Johan Hendrik van Mastenbroek has become known as a painter of the Rotterdam harbours, the Maas and the Zuiderzee works. His work documents, as it were, the great technical progress and the rapidly increasing activity in the Rotterdam harbors after 1900. The painter liked to sketch outside in rainy weather because of the beauty of the skies and the bright colors: 'I could stand and feast on the wonderful cloud formations and of the color-rich battle between sun and clouds', he wrote to a friend in 1945. Mastenbroek was already widely successful in his lifetime with his impressionistic work. He was one of the best paid painters affiliated with the Haagse Kunstkring and the Hollandsche Teeken-Maatschappij and was a welcome exhibitor at Art et Amicitiae in Amsterdam. In 1931 he painted his most important industrial series, a large series of drawings and paintings about the reclamation of the Zuiderzee and the closing of the Afsluitdijk.
Mastenbroek knew at a young age that he wanted to be a painter. The son of a paint dealer, picture seller and painter, he initially works in his father's business as a house painter and decorator. In the evening he takes classes at the academy in Rotterdam. Soon he can devote himself entirely to painting, with which he achieves more and more success.
Even during his lifetime, Mastenbroek was counted among the late bloomers of the Hague School. His atmospheric images of the Rotterdam harbors with high cloudy skies, which he often painted outdoors, are strongly inspired by the work of Jacob Maris. Van Mastenbroek emerges as the chronicler of the new era through his fascination with the development of Rotterdam as a world port at the beginning of the twentieth century. In his paintings he accurately records the activities in the port area, with increasingly modern motorboats, smoking steamers, cranes and dredgers. In the foreground dockworkers working or eating, figures in a boat or walkers on a quay.
In the first place, Mastenbroek was a harbor painter, but as an avid hunter he also painted hunting scenes. These are mainly landscapes decorated with hunters, dogs, invading ducks and pheasants. Just as he recorded the activity of the workers and skippers in the ports, he drew the activity of the hunters in the field.

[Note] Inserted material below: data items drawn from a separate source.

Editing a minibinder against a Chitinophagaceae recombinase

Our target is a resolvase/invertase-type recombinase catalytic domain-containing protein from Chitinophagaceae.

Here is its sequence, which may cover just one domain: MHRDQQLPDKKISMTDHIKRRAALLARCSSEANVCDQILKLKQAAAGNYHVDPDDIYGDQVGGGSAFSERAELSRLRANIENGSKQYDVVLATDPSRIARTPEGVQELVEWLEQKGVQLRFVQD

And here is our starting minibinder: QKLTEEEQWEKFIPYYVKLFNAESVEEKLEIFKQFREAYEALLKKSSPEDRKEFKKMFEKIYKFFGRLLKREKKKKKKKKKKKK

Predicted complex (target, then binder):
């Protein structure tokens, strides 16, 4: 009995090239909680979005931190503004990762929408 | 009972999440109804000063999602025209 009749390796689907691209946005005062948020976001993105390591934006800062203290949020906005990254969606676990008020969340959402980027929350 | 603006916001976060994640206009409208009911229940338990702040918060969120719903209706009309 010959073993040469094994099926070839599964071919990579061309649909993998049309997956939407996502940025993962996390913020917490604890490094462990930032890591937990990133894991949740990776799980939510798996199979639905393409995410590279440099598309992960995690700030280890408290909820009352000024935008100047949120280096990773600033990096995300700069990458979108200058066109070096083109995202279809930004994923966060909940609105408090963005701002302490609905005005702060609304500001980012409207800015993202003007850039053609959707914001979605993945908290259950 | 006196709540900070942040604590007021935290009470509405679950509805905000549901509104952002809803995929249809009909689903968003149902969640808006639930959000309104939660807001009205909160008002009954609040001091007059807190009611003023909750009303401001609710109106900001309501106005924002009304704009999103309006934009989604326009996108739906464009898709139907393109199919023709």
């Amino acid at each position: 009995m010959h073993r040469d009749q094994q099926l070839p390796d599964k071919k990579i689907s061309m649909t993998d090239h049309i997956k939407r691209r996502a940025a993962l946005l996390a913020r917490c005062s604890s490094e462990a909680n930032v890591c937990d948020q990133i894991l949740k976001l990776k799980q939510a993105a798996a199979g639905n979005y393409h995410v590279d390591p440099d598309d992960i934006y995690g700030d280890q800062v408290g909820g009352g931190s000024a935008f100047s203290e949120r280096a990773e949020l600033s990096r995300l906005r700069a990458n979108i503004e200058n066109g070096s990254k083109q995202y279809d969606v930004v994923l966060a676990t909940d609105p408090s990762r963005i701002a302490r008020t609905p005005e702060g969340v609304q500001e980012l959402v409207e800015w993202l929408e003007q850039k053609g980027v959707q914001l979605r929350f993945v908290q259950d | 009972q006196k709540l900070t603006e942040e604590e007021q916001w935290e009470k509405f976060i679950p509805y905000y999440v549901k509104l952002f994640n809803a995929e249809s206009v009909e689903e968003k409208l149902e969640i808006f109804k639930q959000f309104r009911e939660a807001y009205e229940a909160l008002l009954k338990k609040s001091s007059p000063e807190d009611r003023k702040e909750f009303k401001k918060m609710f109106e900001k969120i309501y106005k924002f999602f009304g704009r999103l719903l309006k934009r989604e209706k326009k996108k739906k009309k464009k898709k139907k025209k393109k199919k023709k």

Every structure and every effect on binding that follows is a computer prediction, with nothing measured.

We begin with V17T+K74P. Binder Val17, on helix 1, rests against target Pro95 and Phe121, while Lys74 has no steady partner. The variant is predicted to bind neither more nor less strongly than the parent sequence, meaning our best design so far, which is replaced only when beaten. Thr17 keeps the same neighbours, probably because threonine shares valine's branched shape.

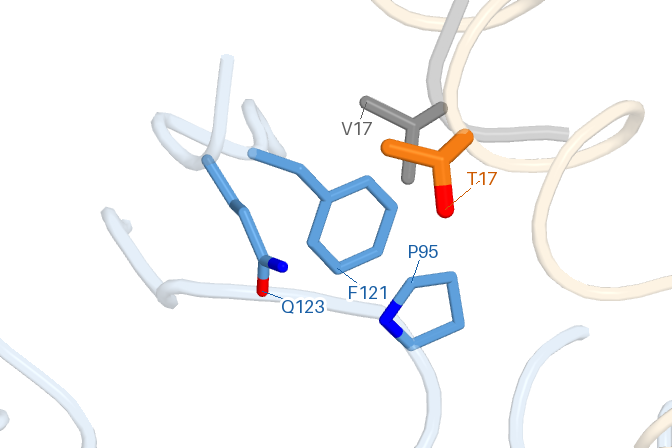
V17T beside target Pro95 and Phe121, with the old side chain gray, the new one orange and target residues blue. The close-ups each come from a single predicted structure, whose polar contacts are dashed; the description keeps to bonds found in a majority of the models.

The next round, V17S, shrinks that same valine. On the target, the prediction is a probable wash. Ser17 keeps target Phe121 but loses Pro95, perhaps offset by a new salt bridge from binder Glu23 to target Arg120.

They are busy setting out decoy ducks, looking for snipe beds or 'beating out' a hedge. The old world with its pristine nature and vast landscapes united in its landscapes with the new age and all its technical possibilities.
In 1912 he moves from Rotterdam to Scheveningen. In his villa 'Quambi' he makes his oil paints in the studio that he had built near the house. For years he traveled by train and tram to his beloved Rotterdam to walk around and work there. From the second half of the 1920s, his work was considered somewhat less popular and old-fashioned, and he reached an artistic impasse. The assignment he received from the Ministry of Water Management in 1931 to record the reclamation of the Zuiderzee and the reclamation of the Noordoostpolder came at the right time.